When he was a small boy, no more than 8 years old, his mother developed rheumatic fever and she became very ill. Now in those days, a local physician would have been known to leave his office, and travel with a small black bag filled with a handful of general supplies to visit a sick patient at his or her home, as is what happened on this particular occasion. After the doctor had finished examining his mother and was walking back to his car, the small boy followed him out the screen door and stood gazing from the front porch after this man for some hopeful sign, a wink or a nod, that everything would soon be back to normal. Just before the doctor reached his car, he turned back and noticed the boy watching him from the porch steps. “Try and make her laugh,” he called to the boy, and then he got in his car and drove away.
The boy took this charge very seriously, and during the days and weeks that followed, he worked tirelessly to achieve the laughter from his mother that the doctor had challenged him to procure. From immature joke-telling to general clowning-around, the boy used every antic he could possibly think of to induce from his mother the treasured laugh he now so desperately wished to hear. For in his mind he now knew that only that would be the true sign of her returning health. And then one day, through some perfectly realized combination of facial expression and timing, the boy performed, and from across the room, like the discovery of gold in cave, he heard from his bed-ridden mother the ever-so-slightest hint of a chuckle.
Not many days later, the color, as they say, returned to his mother’s face, and she was soon able to get up out of bed and walk about the house again as she used to do. When the doctor returned to examine his mother one last time, the boy overheard him saying that she had reacted very strongly to the medicine he had prescribed. But the boy knew what had really cured his mother. He knew what the real medicine was. And from those early days on, he carried closely with him the idea that if he could make his mother laugh with such profound results, then making everyone else laugh would be a most worthy life goal.
In the years that followed, the boy grew up into a young man, graduated from the University of Iowa with a degree in Communication and Theater Arts, and was accepted at the Bristol Old Vic Theatre School in England where he became a champion fencer and a student of classical theater. After a few years, he moved back to the States and was quickly drafted into the army, where he served for a short period of time in the medical corps at Valley Forge Army Hospital in Phoenixville, Pennsylvania. He was discharged from the army in 1958, and soon started studying acting full time at HB Studio, a school in New York City that offered, and still does, professional training in the performing arts. He there studied for three years, until a fellow student and friend, Charles Grodin, told him about Lee Strasberg’s method acting classes. After several months, he was officially accepted into the Actors Studio.
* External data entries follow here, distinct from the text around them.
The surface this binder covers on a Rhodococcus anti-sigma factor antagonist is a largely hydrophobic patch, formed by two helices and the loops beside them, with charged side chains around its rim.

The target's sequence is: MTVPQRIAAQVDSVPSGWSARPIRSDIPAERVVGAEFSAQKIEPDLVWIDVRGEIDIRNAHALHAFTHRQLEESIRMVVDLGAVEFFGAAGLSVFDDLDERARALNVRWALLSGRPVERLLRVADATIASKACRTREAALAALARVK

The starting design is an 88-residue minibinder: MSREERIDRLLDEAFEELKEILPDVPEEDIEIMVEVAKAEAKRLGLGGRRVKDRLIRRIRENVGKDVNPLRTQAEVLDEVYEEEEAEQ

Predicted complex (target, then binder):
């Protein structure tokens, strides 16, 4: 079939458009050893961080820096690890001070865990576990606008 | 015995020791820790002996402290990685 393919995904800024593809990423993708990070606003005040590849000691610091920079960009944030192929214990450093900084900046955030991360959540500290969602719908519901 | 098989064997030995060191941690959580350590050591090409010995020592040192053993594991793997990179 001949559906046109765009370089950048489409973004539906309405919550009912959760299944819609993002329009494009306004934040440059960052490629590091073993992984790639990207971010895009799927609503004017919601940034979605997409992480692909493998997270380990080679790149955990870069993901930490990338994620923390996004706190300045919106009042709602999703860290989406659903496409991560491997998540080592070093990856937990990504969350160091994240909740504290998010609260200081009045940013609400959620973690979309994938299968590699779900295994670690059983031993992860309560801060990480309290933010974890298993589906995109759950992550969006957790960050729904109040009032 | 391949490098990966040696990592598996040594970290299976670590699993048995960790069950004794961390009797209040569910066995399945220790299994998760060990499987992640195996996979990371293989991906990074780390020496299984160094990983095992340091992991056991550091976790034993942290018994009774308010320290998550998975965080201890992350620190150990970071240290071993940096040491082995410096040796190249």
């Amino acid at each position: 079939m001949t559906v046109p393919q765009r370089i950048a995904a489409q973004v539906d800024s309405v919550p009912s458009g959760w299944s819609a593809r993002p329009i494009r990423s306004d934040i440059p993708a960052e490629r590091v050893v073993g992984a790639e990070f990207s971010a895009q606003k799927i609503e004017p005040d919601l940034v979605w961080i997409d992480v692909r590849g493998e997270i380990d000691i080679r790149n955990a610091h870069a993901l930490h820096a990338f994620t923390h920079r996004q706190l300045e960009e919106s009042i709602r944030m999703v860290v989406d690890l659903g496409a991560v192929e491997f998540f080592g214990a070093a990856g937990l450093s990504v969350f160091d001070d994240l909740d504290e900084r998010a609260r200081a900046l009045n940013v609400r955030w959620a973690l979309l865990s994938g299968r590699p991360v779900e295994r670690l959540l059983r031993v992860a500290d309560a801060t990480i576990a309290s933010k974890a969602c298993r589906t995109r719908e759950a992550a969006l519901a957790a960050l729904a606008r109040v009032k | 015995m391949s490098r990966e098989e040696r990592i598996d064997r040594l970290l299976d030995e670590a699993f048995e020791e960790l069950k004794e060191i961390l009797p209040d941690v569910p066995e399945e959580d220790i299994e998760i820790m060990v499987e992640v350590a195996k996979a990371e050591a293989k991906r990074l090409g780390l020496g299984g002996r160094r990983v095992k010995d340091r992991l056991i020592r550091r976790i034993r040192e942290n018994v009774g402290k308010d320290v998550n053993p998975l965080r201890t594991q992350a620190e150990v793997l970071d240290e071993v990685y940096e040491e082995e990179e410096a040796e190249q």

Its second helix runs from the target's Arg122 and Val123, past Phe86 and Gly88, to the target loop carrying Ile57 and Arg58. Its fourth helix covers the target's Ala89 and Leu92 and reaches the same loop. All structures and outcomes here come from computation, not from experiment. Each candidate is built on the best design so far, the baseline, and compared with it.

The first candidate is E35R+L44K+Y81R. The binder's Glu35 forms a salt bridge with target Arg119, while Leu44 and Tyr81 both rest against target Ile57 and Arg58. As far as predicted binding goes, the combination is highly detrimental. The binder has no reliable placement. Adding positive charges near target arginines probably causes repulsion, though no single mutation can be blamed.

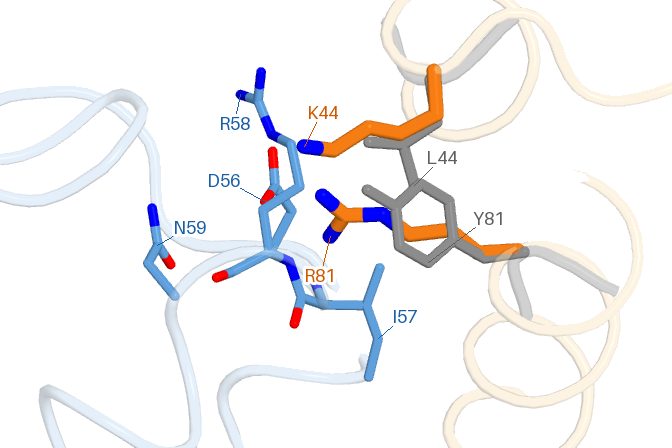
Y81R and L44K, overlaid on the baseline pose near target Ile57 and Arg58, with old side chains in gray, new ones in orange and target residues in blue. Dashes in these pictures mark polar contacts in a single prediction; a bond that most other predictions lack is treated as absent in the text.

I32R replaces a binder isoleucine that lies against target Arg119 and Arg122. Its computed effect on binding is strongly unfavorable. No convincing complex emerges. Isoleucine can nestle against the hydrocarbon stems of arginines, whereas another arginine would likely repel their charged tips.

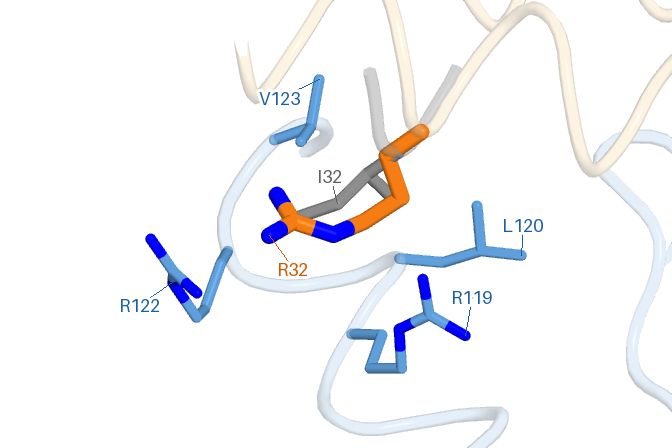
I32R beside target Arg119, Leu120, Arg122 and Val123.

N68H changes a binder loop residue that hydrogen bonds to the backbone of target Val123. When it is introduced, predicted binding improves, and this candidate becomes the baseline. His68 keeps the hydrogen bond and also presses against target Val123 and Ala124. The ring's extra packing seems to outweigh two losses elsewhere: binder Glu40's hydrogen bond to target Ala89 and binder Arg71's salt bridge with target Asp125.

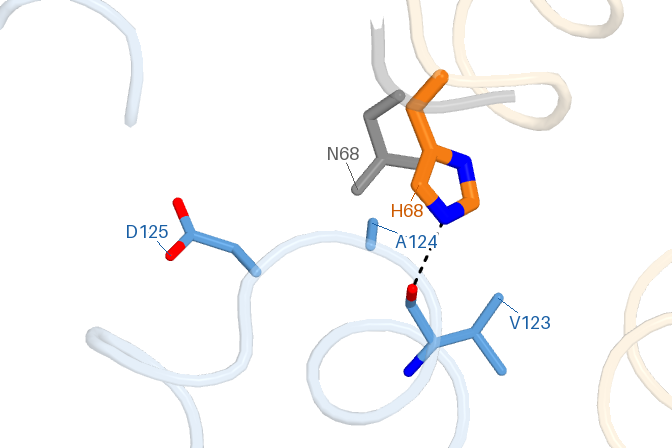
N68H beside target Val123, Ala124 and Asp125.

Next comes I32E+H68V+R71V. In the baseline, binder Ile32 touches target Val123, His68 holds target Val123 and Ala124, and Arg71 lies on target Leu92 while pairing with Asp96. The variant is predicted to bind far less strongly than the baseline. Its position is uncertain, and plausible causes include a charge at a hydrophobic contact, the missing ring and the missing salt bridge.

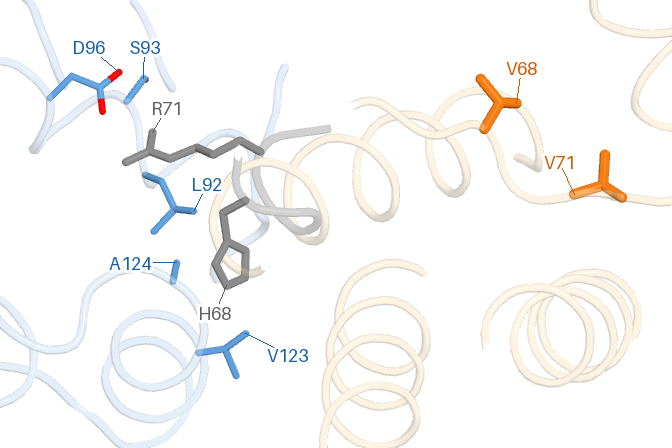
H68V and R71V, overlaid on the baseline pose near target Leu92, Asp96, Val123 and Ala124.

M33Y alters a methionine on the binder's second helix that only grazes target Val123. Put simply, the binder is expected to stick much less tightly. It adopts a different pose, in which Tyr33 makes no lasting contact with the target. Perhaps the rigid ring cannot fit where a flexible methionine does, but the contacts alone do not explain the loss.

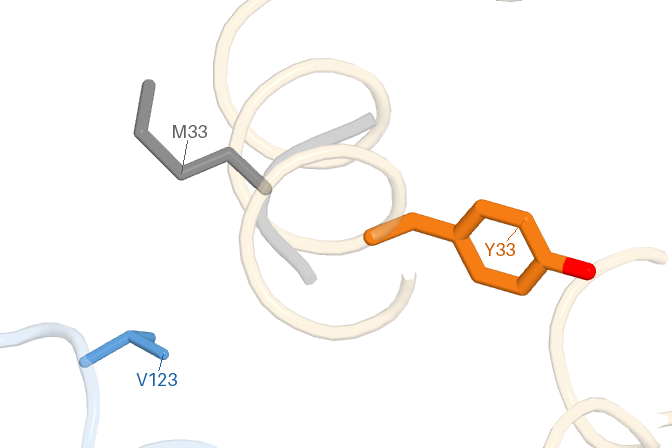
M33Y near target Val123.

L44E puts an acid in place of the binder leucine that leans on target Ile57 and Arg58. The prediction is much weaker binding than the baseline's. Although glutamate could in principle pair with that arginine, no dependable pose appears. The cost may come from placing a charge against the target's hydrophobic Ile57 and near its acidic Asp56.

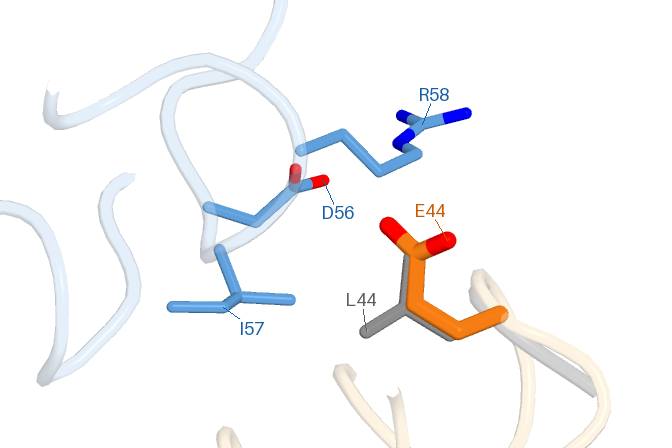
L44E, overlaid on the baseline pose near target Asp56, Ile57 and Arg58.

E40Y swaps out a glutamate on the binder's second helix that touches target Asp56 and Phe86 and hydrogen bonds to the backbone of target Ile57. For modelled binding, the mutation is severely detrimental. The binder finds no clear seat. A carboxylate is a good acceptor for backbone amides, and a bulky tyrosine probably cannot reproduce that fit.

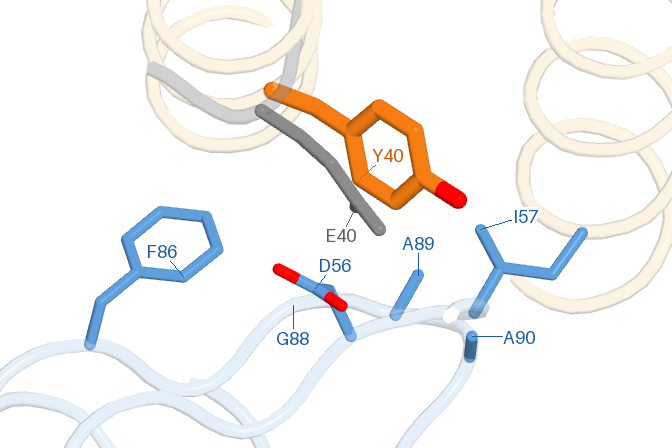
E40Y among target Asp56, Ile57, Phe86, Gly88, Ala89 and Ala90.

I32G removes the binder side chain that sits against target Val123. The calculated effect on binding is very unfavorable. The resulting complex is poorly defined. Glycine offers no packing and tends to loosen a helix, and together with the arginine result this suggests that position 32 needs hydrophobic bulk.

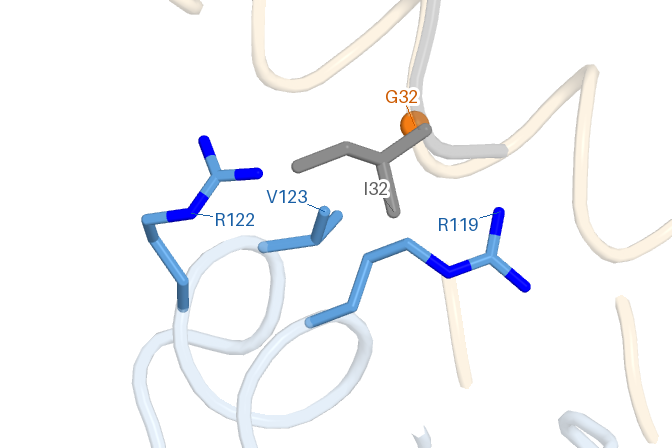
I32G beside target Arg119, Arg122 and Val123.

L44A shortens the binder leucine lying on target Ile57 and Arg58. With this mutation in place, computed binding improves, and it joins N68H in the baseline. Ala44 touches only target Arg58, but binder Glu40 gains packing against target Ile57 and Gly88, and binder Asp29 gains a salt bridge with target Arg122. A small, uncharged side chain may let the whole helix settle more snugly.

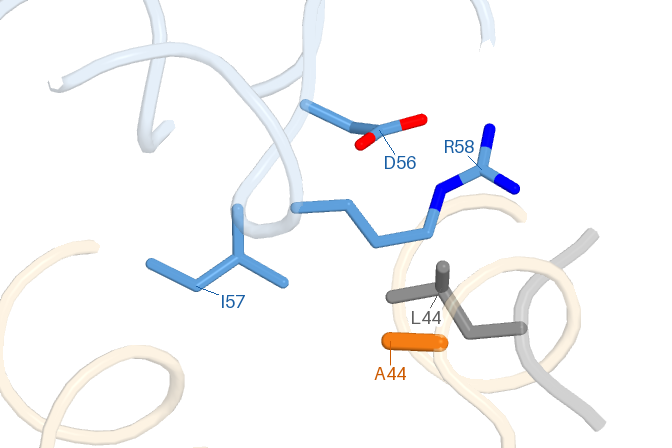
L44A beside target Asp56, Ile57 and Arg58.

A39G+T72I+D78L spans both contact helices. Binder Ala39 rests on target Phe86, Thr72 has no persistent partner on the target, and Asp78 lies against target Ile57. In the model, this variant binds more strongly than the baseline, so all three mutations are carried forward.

It was during his years at the Actors Studio that he famously decided it was time to adopt a stage name. You see, he was moving quickly through the ranks of the acting world, and at the time he simply could not imagine ever seeing on a playbill or theater marquee the words “Jerome Silberman starring as Macbeth.” Therefore, being an avid reader, he turned to literature for his new name. He went over to his bookshelf and pulled from it two books: Our Town by Thornton Wilder and Look Homeward, Angel by Thomas Wolfe. And so, for his last name, he chose Wilder. He thought it looked profound and sounded distinguished...Indeed. For his first name he went to Wolfe’s classic, first novel, and from it adopted the name of the story’s passionate main character, Eugene, or simply Gene.
Years later, recalling a career that has spanned the years from an Academy Award nomination for The Producers and a wonderful performance in Willy Wonka and the Chocolate Factory to the splendidly brilliant Young Frankenstein and hilarious partnership with Richard Pryor in Silver Streak, he likes to say now he can’t imagine having ever seen “Gene Wilder starring as Macbeth” either. Well that may be true. It most likely would have been an odd Macbeth. But throughout the years, Gene Wilder has done something much more important. Much more valuable. He’s made us for a time able to forget our troubles, or our worries, or whatever it is that may be bothering us. He’s given us exactly what the doctor ordered. Gene Wilder has made us laugh.